鬼差只有办事时才能去往人间,冥界就这么大,再多风景都会看腻。
鬼差轻嗤一声:“当人有什么好的?生命如此脆弱,爱恨嗔痴,无论沾上哪个,一辈子都折进去了。”
“倒不如当个没心没肺的鬼差,不用被世事困扰。”
说完她略带幽怨地看了一眼时苍宁:“我们好歹共事了近百年,你竟然连这些都不知道。”
时苍宁摸摸鼻子:“你没说啊。”
对方理直气壮地反驳:“你也没问啊!”
两人对视,两两相望,惟余失望。
等到最后一个魂魄进入冥府门,鬼差又凑到时苍宁眼前,依旧贼心不死:“真的不考虑当个鬼差吗?我们冥界的待遇超好的,一点也不比你在这里差。”
时苍宁睨了她一眼:“不,我不觉得管理一个修仙界的差事能是什么好差事。”
“哎呀,别这么想嘛!”鬼差摆摆手,“实在不行,我跟阎君说说,让你做我上司。到时候在冥界,阎君她老人家说第一,你就说第二。”

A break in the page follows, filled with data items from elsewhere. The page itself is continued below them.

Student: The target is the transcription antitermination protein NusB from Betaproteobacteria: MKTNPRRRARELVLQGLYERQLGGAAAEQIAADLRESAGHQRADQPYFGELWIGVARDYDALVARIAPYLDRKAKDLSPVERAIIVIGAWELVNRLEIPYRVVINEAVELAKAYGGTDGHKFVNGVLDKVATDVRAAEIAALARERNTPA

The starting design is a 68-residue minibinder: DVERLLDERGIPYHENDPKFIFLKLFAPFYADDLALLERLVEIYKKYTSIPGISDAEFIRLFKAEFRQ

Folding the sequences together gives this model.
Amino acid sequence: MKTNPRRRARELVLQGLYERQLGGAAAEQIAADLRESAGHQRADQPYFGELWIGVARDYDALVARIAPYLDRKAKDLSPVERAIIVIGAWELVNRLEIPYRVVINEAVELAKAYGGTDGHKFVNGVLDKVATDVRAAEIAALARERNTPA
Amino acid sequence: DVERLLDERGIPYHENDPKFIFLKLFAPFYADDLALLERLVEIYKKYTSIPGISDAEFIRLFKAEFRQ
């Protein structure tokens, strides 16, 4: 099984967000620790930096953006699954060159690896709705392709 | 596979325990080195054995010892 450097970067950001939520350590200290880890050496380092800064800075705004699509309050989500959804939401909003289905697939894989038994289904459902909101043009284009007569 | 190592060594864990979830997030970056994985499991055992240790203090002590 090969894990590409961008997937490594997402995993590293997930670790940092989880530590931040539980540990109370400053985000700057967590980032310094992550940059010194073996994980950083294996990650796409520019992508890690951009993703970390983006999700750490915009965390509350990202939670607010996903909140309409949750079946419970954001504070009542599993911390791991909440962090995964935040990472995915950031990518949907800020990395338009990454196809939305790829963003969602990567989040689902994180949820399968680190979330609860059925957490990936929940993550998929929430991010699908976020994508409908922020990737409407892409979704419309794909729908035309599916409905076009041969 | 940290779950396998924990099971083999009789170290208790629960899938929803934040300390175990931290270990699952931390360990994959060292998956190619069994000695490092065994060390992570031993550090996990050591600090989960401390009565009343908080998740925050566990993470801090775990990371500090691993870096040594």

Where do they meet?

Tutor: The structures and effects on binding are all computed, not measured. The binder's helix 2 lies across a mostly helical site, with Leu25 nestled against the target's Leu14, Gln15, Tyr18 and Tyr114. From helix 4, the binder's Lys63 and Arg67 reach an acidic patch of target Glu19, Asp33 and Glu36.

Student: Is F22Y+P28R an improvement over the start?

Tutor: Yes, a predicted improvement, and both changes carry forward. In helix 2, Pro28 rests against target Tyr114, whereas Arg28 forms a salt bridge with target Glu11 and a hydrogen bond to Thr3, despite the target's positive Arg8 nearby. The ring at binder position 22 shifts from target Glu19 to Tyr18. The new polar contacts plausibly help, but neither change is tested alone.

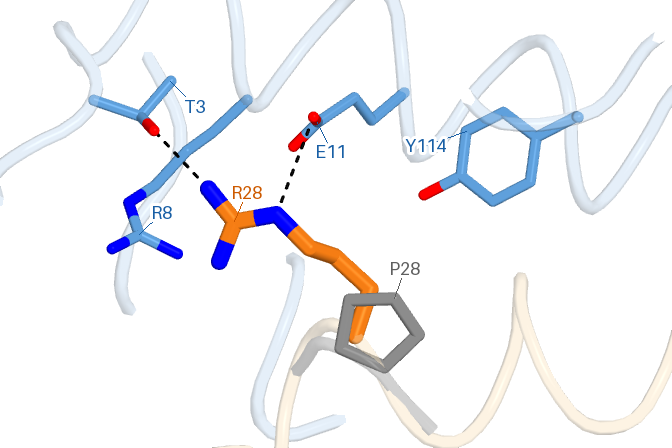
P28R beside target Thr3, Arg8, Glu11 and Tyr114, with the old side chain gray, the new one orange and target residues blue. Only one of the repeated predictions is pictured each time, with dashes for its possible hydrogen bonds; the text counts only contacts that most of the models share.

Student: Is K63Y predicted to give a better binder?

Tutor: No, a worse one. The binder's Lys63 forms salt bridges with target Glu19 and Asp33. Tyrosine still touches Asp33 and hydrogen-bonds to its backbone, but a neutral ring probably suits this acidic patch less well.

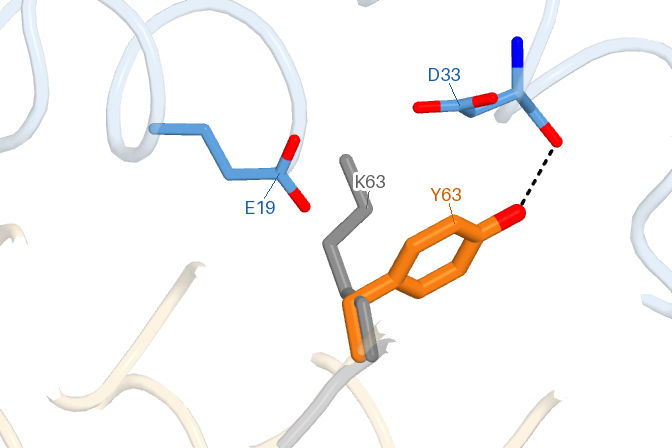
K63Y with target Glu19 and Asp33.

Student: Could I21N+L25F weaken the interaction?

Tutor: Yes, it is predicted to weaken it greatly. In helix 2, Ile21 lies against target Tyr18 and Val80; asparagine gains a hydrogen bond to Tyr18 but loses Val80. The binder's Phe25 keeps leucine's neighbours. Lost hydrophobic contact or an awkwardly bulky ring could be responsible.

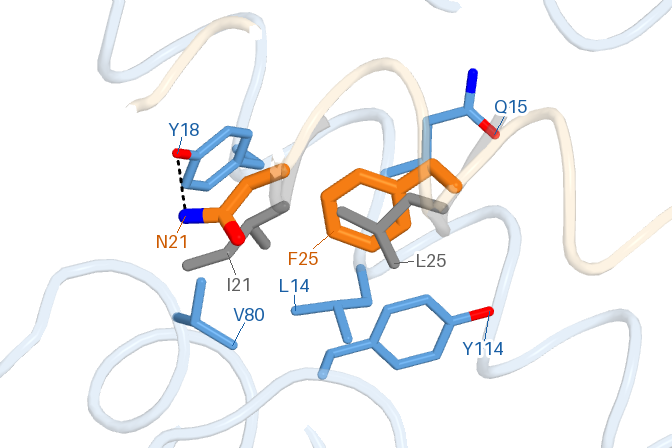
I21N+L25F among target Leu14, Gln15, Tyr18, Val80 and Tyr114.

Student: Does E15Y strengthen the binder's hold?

时苍宁看着她一脸真诚地问::“是不是阎君看我在人间太过自在,让你收了我?”
鬼差摆摆手:“哪能啊?我们阎君忙着呢,反正你现在活也活不好,倒不如一死百了。”
“上清蒸蒸日上,撑个千百年没什么问题,你又没什么牵挂,在冥界有个稳定的差事多好?”